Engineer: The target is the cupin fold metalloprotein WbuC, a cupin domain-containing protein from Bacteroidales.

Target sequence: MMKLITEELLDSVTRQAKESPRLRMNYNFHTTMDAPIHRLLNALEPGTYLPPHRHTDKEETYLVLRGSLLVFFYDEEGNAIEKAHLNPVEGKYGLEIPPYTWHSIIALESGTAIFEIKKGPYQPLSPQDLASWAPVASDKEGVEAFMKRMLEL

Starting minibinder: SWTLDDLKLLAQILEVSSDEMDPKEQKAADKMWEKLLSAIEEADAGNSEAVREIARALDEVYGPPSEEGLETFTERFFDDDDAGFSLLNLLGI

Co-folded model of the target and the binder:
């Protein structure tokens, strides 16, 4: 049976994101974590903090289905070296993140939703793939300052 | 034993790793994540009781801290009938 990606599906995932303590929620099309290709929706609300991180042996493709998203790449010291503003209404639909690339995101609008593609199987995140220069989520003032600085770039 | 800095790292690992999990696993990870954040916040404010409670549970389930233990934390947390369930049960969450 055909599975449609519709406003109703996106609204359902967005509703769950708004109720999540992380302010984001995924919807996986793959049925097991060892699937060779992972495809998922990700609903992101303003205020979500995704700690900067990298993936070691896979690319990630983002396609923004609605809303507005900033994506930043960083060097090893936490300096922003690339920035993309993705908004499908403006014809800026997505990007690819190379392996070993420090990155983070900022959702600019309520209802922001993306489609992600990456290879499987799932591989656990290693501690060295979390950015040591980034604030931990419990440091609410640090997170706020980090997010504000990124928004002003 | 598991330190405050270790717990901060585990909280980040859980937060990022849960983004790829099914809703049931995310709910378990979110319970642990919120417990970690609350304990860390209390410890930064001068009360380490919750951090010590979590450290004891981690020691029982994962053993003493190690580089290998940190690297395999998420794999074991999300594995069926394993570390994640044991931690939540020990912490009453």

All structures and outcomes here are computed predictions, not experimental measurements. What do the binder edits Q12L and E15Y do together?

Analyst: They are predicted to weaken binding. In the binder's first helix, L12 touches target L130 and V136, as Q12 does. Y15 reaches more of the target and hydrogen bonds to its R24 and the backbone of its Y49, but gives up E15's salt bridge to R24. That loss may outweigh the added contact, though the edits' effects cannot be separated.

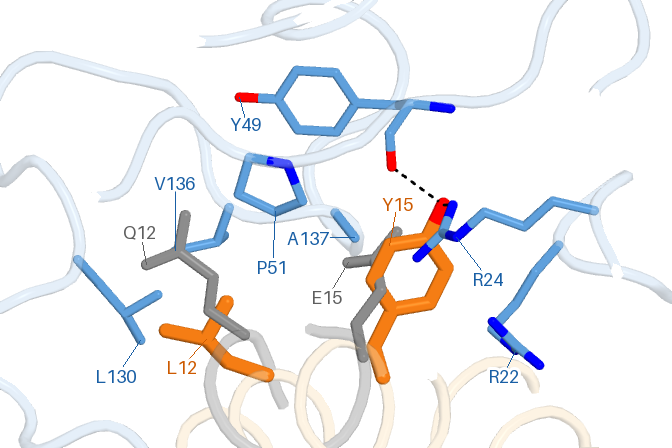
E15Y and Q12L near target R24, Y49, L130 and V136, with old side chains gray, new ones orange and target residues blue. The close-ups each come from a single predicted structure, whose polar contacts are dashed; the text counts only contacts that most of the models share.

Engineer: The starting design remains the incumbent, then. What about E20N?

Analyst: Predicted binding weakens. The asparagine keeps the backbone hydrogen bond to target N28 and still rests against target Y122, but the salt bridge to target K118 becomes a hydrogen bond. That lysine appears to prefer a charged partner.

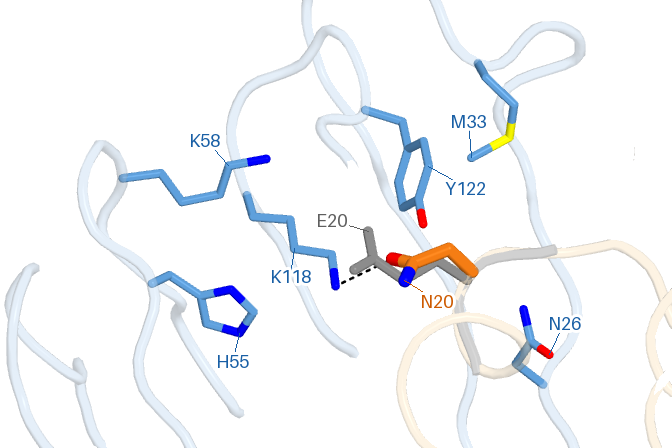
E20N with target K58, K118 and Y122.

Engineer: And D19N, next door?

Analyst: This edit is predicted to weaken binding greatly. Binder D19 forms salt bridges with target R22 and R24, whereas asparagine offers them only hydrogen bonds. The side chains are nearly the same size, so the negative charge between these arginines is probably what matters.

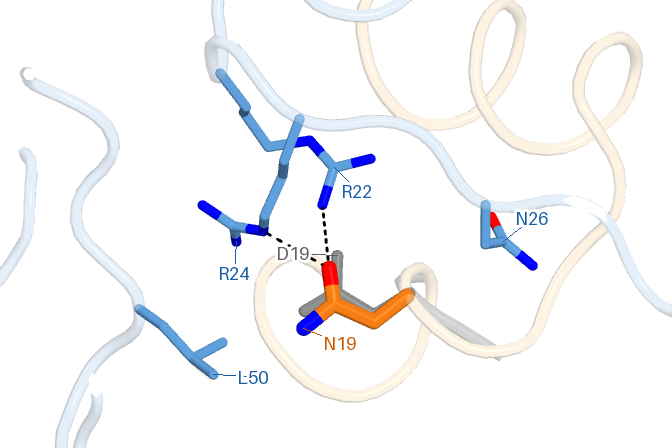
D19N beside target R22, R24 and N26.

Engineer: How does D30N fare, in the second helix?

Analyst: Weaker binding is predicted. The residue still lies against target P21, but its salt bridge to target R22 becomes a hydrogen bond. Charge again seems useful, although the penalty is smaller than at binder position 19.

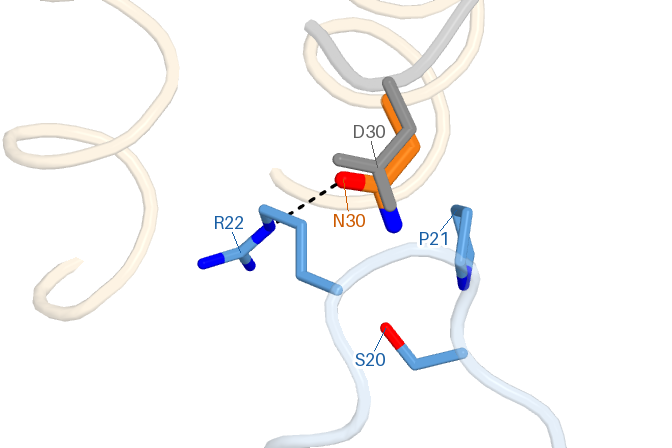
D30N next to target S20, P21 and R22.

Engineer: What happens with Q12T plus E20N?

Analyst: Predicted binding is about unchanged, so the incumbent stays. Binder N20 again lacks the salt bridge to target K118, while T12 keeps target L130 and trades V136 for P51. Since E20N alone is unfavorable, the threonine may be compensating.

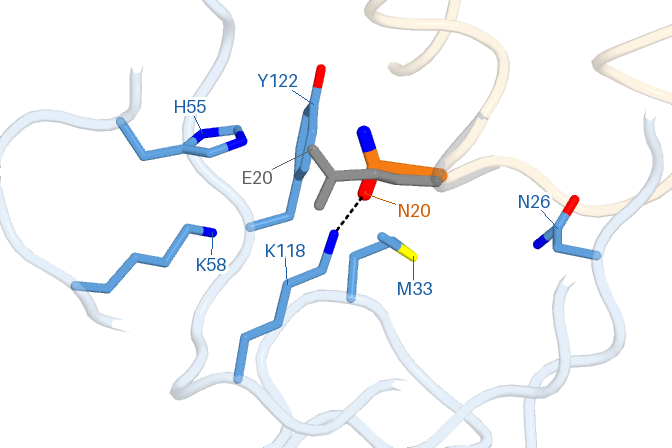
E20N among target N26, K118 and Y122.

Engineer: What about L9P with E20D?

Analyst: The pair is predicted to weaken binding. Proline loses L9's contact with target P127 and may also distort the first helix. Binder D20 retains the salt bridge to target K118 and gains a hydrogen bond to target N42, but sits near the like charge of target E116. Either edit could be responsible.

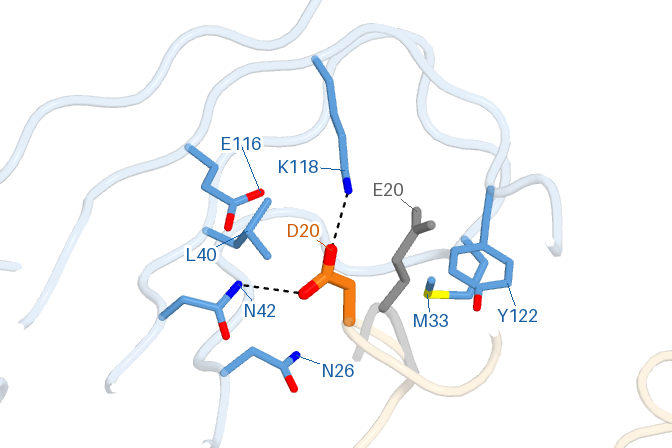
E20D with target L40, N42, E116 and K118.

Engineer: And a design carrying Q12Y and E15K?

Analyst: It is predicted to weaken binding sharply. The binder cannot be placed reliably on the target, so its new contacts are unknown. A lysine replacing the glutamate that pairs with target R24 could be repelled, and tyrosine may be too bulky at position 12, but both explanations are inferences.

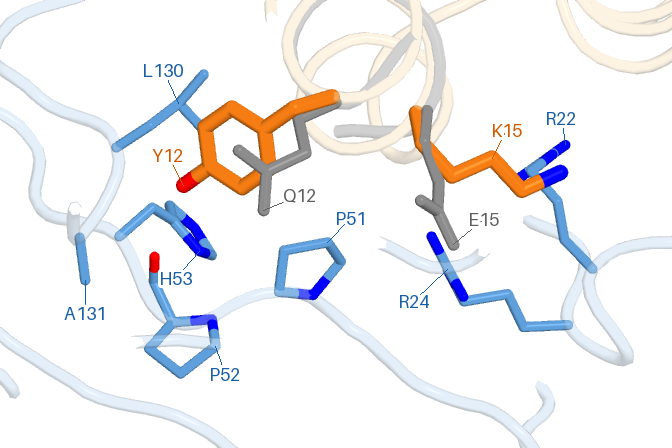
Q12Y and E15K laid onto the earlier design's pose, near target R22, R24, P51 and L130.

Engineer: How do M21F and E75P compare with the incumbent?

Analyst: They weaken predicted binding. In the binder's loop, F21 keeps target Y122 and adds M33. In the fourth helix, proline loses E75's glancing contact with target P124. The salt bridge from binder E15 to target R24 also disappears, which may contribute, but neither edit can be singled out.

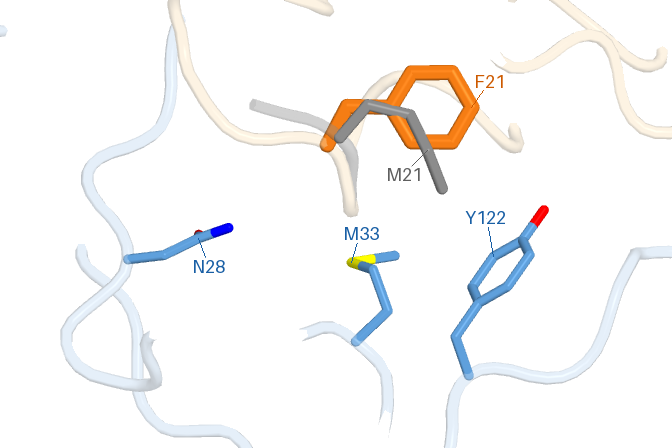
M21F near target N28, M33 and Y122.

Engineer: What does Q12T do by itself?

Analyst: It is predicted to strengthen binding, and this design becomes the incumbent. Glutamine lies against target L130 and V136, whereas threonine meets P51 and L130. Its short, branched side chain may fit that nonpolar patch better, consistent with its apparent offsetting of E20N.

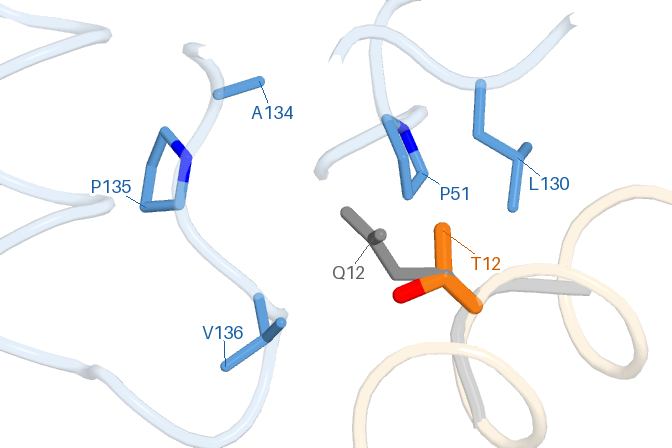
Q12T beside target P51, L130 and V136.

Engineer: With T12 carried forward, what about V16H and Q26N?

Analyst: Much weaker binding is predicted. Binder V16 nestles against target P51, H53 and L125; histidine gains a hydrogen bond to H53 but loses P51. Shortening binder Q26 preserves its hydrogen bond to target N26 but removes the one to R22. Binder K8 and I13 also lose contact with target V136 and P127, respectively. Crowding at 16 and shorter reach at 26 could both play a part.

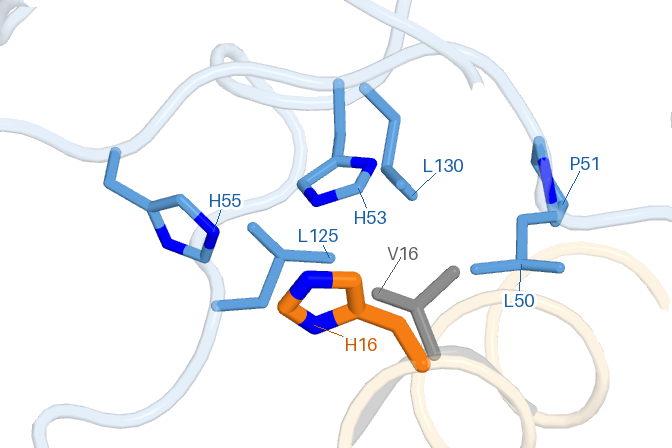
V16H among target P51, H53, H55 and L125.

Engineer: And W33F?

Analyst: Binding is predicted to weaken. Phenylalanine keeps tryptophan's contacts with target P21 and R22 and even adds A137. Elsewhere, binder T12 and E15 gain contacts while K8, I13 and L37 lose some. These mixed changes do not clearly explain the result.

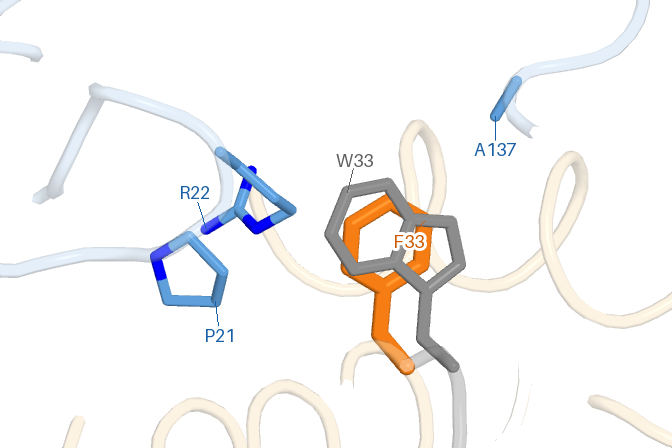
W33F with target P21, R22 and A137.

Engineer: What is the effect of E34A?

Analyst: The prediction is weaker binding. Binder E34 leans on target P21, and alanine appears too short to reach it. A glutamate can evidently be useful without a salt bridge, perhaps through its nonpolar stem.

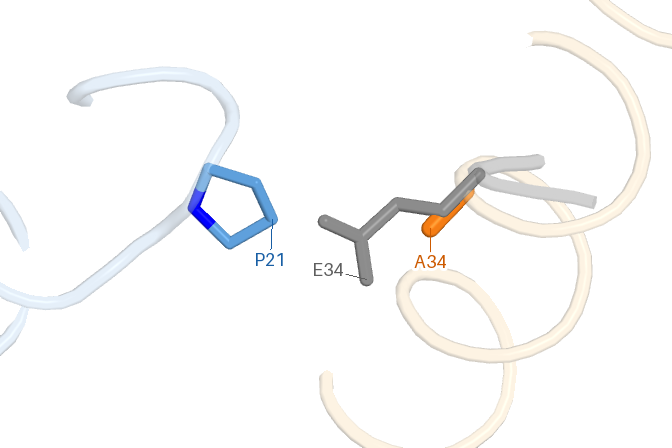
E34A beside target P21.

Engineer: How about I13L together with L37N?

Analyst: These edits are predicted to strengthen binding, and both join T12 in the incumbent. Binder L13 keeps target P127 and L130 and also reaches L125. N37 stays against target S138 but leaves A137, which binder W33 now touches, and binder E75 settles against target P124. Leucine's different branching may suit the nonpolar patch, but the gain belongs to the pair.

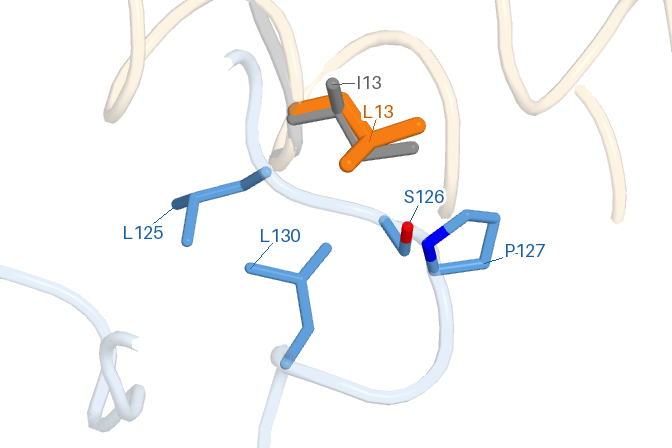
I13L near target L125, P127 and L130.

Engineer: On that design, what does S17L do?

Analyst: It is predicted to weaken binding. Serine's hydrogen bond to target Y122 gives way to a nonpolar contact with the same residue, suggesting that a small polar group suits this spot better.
__________
— Problem requirements —
Repeat, word for word, the lines from the opening of the material through the line containing "Co-folded model of".

— Solution to this problem —
Engineer: The target is the cupin fold metalloprotein WbuC, a cupin domain-containing protein from Bacteroidales.

Target sequence: MMKLITEELLDSVTRQAKESPRLRMNYNFHTTMDAPIHRLLNALEPGTYLPPHRHTDKEETYLVLRGSLLVFFYDEEGNAIEKAHLNPVEGKYGLEIPPYTWHSIIALESGTAIFEIKKGPYQPLSPQDLASWAPVASDKEGVEAFMKRMLEL

Starting minibinder: SWTLDDLKLLAQILEVSSDEMDPKEQKAADKMWEKLLSAIEEADAGNSEAVREIARALDEVYGPPSEEGLETFTERFFDDDDAGFSLLNLLGI

Co-folded model of the target and the binder:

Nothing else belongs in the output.